• [SOURCE DATA]:
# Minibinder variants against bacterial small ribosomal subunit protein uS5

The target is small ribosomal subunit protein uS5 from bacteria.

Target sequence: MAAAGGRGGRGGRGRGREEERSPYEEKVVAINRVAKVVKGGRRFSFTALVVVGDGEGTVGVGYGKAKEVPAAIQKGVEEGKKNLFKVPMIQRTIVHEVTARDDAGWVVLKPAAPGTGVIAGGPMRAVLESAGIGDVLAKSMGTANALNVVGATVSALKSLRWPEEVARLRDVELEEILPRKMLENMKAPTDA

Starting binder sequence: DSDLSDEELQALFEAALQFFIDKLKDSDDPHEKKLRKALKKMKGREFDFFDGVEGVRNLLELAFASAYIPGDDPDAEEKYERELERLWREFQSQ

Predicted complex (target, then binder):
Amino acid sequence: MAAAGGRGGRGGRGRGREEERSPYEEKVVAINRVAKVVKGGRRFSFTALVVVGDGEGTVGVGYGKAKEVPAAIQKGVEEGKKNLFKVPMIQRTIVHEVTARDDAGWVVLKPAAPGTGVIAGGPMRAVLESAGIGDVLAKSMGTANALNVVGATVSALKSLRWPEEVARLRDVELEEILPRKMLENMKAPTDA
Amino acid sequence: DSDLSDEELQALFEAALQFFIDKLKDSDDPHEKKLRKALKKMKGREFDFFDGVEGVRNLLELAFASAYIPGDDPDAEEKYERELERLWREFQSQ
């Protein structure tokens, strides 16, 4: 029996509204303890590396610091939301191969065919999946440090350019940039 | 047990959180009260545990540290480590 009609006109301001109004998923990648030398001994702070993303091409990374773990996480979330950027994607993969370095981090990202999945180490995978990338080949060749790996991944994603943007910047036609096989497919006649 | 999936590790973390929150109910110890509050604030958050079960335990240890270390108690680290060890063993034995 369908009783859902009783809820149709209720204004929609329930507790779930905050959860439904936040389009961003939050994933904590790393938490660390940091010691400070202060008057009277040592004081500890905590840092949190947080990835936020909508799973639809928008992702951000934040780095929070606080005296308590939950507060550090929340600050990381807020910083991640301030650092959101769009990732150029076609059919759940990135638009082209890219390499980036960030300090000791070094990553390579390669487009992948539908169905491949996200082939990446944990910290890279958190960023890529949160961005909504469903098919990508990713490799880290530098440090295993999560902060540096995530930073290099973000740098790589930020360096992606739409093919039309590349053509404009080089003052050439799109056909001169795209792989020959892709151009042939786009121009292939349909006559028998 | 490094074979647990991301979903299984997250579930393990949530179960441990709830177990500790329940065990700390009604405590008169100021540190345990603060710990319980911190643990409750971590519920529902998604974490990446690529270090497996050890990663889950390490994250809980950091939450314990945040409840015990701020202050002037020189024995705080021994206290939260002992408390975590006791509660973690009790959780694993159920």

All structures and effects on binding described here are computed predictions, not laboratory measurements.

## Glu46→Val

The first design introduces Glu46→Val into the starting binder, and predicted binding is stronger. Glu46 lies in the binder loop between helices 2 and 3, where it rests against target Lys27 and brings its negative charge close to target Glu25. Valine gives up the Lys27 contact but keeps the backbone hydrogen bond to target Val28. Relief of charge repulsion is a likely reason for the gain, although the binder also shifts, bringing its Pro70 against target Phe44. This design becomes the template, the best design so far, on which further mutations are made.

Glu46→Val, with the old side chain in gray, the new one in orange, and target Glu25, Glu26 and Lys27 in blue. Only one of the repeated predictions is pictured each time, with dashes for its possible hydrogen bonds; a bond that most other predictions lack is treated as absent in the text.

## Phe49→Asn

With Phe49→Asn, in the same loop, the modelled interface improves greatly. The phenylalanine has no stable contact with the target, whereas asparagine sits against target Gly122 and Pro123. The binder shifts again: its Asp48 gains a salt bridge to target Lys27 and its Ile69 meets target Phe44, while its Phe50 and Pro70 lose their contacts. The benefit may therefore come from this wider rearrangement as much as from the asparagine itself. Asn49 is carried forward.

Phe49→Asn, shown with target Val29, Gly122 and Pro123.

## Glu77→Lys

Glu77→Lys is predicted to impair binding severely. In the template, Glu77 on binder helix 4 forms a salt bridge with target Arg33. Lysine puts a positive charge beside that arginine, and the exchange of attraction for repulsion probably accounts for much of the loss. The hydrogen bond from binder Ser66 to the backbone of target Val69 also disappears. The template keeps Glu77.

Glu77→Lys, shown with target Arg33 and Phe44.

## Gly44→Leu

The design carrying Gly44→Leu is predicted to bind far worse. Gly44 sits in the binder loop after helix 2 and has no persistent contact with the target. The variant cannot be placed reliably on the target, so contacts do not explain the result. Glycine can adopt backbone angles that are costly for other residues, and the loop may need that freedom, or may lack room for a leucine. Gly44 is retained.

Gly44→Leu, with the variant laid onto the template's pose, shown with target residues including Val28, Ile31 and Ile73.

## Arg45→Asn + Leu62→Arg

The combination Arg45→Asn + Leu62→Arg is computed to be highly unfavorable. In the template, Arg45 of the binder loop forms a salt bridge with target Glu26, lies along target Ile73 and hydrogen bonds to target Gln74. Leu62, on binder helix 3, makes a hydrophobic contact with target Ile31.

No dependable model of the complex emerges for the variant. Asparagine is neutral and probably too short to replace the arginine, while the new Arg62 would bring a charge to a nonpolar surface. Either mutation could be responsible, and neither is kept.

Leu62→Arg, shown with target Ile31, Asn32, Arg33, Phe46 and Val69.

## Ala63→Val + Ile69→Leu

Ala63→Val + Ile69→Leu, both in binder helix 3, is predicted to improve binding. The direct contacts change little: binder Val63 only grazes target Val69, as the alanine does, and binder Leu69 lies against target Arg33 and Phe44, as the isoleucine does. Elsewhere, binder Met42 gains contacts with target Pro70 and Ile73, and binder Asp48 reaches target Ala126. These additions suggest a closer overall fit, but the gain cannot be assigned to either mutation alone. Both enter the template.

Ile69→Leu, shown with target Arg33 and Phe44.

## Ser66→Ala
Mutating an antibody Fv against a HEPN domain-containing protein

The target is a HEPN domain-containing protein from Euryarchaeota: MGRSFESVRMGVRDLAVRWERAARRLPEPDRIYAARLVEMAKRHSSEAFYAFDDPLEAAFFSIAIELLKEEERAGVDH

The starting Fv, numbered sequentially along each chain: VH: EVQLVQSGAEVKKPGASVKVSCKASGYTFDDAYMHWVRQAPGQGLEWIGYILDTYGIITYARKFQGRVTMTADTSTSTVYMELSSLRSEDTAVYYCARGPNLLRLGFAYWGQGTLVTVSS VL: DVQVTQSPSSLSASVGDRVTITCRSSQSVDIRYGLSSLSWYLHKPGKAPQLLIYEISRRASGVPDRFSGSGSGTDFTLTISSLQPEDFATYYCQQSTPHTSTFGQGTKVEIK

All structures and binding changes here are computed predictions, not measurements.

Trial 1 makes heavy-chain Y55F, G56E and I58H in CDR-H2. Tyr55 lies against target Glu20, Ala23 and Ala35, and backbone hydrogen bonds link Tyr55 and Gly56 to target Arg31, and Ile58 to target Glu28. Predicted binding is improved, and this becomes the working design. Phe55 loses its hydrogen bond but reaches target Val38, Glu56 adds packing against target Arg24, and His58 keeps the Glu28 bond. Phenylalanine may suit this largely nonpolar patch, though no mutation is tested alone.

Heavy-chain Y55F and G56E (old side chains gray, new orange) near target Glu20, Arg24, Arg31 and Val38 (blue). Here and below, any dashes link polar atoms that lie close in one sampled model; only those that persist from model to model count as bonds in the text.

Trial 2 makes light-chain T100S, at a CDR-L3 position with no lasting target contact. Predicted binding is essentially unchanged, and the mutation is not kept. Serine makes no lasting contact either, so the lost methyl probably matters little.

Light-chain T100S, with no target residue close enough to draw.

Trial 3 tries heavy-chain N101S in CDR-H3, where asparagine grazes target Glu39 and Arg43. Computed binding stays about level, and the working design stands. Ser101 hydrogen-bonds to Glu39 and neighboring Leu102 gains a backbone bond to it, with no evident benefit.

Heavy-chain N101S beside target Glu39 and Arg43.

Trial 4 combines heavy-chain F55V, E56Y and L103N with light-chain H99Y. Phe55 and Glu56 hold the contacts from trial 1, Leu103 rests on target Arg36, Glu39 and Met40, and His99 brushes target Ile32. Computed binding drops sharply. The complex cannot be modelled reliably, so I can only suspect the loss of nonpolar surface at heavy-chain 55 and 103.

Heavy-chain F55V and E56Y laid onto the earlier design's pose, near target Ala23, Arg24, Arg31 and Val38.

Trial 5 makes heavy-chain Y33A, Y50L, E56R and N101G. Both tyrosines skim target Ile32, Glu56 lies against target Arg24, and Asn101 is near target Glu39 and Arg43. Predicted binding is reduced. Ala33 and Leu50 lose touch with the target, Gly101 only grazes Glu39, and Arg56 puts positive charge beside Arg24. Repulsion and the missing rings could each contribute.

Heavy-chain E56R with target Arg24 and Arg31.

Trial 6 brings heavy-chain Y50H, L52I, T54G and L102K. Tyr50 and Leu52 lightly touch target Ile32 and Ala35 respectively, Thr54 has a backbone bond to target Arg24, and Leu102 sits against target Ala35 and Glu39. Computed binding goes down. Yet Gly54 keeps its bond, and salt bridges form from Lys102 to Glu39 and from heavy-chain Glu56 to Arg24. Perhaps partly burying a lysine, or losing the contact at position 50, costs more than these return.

• [TASK BRIEF]:
Read through the data above. Report each line that has the word "along".

• [SOLUTION FOR THIS TASK]:
The combination Arg45→Asn + Leu62→Arg is computed to be highly unfavorable. In the template, Arg45 of the binder loop forms a salt bridge with target Glu26, lies along target Ile73 and hydrogen bonds to target Gln74. Leu62, on binder helix 3, makes a hydrophobic contact with target Ile31.
The starting Fv, numbered sequentially along each chain: VH: EVQLVQSGAEVKKPGASVKVSCKASGYTFDDAYMHWVRQAPGQGLEWIGYILDTYGIITYARKFQGRVTMTADTSTSTVYMELSSLRSEDTAVYYCARGPNLLRLGFAYWGQGTLVTVSS VL: DVQVTQSPSSLSASVGDRVTITCRSSQSVDIRYGLSSLSWYLHKPGKAPQLLIYEISRRASGVPDRFSGSGSGTDFTLTISSLQPEDFATYYCQQSTPHTSTFGQGTKVEIK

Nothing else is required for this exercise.